══ DATA SUPPLIED ══

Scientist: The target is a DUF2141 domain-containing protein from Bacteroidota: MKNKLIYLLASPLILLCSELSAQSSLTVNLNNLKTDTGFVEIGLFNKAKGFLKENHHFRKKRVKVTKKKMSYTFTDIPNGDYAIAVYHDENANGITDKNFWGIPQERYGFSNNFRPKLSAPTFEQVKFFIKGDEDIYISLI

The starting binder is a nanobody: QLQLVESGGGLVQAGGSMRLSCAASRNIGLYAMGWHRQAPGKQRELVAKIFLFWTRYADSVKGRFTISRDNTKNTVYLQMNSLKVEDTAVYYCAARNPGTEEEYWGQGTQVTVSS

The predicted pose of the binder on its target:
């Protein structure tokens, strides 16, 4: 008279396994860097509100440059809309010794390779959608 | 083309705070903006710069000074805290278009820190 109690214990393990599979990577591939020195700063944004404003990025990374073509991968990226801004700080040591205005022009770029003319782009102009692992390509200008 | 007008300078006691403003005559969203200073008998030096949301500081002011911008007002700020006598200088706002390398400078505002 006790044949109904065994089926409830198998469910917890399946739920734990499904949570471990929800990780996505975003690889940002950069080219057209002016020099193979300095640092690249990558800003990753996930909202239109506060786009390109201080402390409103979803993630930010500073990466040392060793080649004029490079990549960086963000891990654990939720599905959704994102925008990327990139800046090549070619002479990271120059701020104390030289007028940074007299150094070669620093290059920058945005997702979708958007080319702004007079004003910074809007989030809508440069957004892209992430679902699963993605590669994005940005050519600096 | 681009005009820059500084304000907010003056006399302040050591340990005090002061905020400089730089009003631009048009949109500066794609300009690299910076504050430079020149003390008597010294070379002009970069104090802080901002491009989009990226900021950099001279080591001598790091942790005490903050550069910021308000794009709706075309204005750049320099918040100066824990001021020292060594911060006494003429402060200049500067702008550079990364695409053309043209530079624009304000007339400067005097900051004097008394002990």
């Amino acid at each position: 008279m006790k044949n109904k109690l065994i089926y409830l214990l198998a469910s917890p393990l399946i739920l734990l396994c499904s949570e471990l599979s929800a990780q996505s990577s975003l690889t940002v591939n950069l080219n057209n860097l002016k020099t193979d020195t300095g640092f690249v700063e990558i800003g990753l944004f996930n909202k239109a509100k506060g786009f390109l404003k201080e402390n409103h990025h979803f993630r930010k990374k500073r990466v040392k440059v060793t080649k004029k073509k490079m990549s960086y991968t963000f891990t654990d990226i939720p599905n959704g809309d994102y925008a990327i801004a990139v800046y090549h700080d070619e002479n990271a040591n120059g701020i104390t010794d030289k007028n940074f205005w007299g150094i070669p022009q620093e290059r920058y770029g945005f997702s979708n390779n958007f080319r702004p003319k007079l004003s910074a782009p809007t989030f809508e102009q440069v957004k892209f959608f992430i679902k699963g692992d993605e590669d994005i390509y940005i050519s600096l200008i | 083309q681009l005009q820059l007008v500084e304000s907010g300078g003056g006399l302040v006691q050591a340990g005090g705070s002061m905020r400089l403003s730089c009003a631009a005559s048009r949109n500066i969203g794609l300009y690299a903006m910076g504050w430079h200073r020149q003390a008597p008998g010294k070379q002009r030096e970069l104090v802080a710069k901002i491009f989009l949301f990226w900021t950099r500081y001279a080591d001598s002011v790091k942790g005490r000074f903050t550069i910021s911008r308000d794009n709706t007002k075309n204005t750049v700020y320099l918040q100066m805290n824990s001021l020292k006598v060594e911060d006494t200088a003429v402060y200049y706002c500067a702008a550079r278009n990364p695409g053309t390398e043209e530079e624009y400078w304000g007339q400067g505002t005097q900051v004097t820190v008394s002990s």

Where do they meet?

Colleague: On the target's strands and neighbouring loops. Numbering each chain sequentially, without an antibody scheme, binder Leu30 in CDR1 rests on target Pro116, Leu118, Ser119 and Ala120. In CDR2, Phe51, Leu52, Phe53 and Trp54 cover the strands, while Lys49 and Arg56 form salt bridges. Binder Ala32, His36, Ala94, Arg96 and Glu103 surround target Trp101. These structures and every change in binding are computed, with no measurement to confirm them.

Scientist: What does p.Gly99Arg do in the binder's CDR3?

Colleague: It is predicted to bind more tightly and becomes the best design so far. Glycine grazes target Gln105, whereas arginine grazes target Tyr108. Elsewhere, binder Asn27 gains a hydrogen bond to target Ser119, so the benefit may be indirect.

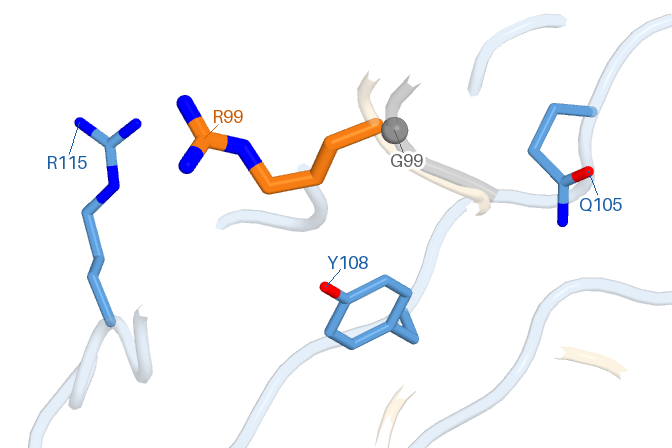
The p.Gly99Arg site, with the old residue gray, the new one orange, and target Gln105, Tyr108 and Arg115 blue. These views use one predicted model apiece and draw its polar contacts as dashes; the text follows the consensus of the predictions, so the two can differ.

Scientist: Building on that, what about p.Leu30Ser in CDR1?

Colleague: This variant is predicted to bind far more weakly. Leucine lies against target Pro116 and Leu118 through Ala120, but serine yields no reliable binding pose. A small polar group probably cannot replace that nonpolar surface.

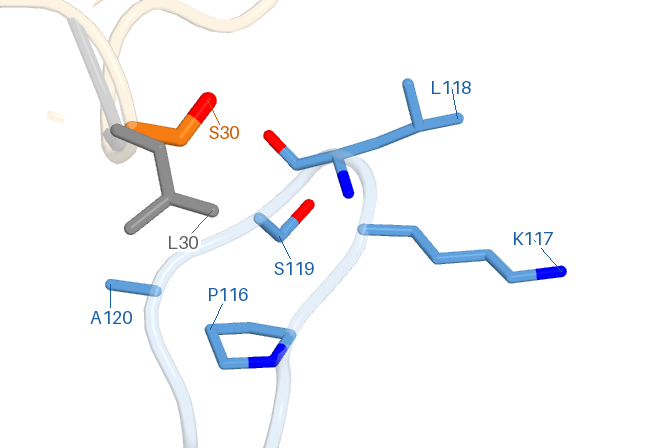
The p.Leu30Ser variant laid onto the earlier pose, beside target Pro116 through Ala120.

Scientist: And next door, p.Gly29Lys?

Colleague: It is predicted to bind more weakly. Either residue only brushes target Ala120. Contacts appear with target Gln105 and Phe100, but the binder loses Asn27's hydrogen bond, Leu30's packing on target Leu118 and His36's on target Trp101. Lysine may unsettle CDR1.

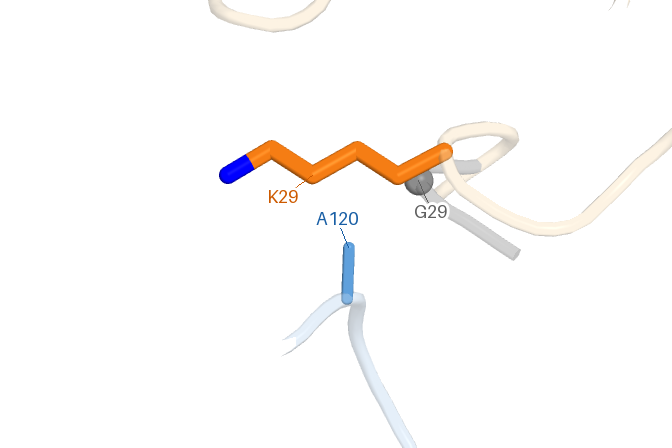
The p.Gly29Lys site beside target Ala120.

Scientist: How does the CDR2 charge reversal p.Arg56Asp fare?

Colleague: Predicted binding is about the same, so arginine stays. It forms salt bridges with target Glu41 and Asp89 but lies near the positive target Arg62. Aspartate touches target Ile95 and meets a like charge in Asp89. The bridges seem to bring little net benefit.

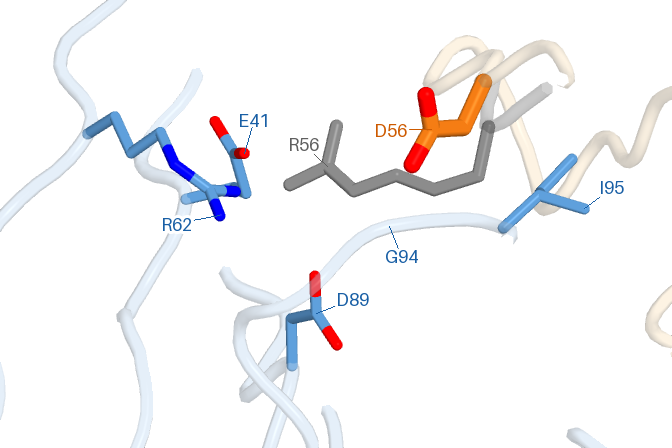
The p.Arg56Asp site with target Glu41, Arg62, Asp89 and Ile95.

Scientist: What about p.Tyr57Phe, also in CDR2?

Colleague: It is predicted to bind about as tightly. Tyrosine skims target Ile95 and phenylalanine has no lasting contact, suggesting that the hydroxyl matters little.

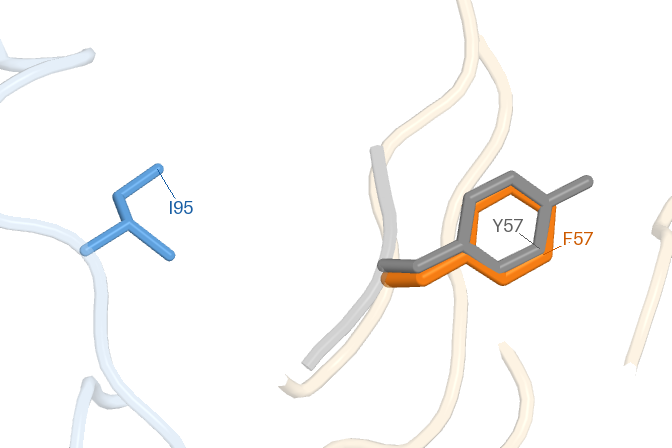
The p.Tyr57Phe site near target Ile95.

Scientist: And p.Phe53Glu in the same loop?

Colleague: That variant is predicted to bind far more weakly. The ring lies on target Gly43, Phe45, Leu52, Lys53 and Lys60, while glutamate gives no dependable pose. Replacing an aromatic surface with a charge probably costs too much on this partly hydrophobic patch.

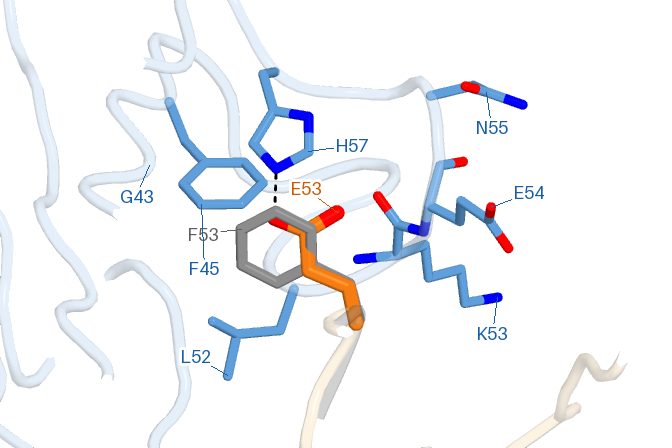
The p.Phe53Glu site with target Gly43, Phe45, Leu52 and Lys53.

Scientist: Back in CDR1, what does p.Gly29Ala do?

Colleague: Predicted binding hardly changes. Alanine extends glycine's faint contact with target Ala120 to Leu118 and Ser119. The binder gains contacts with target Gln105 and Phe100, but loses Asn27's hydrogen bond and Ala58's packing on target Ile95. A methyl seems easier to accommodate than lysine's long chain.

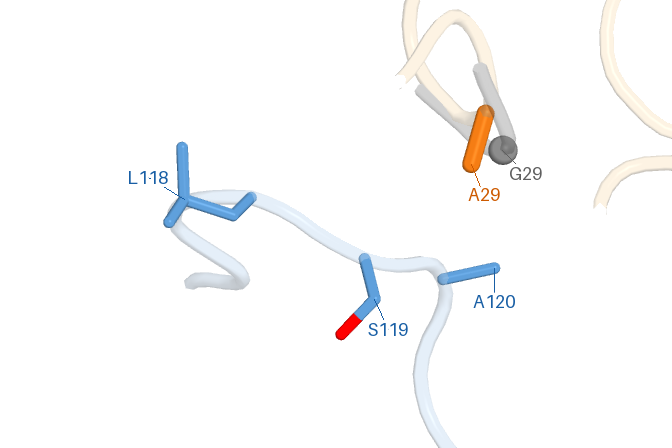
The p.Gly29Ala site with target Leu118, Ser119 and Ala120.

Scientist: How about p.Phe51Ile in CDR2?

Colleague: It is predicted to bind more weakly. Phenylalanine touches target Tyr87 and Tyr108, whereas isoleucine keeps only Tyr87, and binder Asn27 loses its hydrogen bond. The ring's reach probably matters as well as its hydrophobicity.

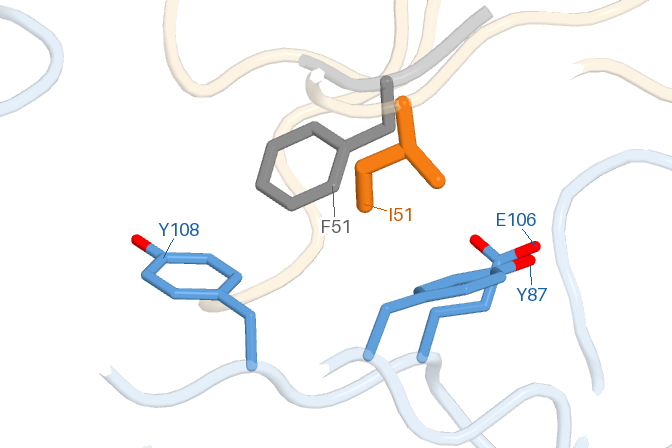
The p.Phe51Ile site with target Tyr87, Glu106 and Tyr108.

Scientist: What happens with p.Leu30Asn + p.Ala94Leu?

═══

YOUR ASSIGNMENT
Word for word, restate the lines above from the one with "Scientist: And p.Phe53Glu in the same loop?" through the one with "The p.Phe51Ile site", keeping both ends and dropping the pictures.

YOUR SOLUTION
Scientist: And p.Phe53Glu in the same loop?

Colleague: That variant is predicted to bind far more weakly. The ring lies on target Gly43, Phe45, Leu52, Lys53 and Lys60, while glutamate gives no dependable pose. Replacing an aromatic surface with a charge probably costs too much on this partly hydrophobic patch.

The p.Phe53Glu site with target Gly43, Phe45, Leu52 and Lys53.

Scientist: Back in CDR1, what does p.Gly29Ala do?

Colleague: Predicted binding hardly changes. Alanine extends glycine's faint contact with target Ala120 to Leu118 and Ser119. The binder gains contacts with target Gln105 and Phe100, but loses Asn27's hydrogen bond and Ala58's packing on target Ile95. A methyl seems easier to accommodate than lysine's long chain.

The p.Gly29Ala site with target Leu118, Ser119 and Ala120.

Scientist: How about p.Phe51Ile in CDR2?

Colleague: It is predicted to bind more weakly. Phenylalanine touches target Tyr87 and Tyr108, whereas isoleucine keeps only Tyr87, and binder Asn27 loses its hydrogen bond. The ring's reach probably matters as well as its hydrophobicity.

The p.Phe51Ile site with target Tyr87, Glu106 and Tyr108.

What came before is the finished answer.